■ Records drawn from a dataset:
___

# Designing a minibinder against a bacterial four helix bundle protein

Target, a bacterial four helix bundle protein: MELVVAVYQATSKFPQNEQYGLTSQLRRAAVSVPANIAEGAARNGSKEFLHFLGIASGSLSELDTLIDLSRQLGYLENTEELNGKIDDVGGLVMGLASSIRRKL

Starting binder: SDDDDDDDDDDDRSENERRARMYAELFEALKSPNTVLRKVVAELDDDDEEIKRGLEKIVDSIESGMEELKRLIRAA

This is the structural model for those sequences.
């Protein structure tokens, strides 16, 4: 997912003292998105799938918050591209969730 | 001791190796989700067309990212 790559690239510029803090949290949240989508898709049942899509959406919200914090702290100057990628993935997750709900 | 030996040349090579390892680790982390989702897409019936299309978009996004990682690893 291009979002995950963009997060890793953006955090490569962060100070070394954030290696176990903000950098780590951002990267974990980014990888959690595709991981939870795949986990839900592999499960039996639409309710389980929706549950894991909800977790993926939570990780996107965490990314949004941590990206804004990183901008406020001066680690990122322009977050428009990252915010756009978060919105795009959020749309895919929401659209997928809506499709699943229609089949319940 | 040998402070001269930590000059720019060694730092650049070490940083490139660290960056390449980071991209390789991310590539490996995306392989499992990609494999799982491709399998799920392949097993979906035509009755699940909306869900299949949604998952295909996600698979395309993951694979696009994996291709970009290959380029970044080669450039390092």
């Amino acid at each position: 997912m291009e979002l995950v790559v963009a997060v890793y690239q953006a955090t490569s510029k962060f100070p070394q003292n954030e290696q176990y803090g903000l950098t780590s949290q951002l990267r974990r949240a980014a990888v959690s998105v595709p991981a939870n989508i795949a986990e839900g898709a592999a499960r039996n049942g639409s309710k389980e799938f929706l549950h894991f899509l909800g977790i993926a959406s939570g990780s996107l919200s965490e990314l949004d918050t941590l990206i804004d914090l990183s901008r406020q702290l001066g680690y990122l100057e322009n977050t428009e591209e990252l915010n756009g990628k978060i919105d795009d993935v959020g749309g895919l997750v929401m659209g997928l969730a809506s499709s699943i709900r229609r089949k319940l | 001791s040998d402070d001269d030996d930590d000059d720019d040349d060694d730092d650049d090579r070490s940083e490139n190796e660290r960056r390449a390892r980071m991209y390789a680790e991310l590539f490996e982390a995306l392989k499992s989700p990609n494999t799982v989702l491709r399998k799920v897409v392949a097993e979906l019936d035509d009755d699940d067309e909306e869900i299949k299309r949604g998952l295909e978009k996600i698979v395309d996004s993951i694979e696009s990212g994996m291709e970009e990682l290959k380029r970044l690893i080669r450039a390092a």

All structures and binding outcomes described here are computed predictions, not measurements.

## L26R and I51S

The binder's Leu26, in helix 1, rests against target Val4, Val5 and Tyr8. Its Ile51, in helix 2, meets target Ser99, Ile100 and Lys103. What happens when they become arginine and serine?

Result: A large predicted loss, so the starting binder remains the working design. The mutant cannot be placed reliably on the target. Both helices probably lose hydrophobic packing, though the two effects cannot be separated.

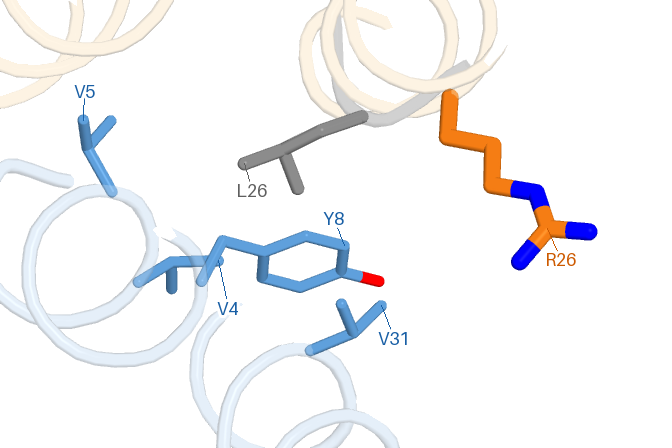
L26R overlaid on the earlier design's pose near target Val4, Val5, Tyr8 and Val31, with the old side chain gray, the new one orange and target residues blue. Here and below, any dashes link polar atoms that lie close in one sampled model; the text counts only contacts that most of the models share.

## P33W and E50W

___

■ Problem description: When the line with "Target, a bacterial" is reached in the data above, begin copying, and stop after the line with "This is the"; copy each line exactly, both ends included.

■ Expected answer:
Target, a bacterial four helix bundle protein: MELVVAVYQATSKFPQNEQYGLTSQLRRAAVSVPANIAEGAARNGSKEFLHFLGIASGSLSELDTLIDLSRQLGYLENTEELNGKIDDVGGLVMGLASSIRRKL

Starting binder: SDDDDDDDDDDDRSENERRARMYAELFEALKSPNTVLRKVVAELDDDDEEIKRGLEKIVDSIESGMEELKRLIRAA

This is the structural model for those sequences.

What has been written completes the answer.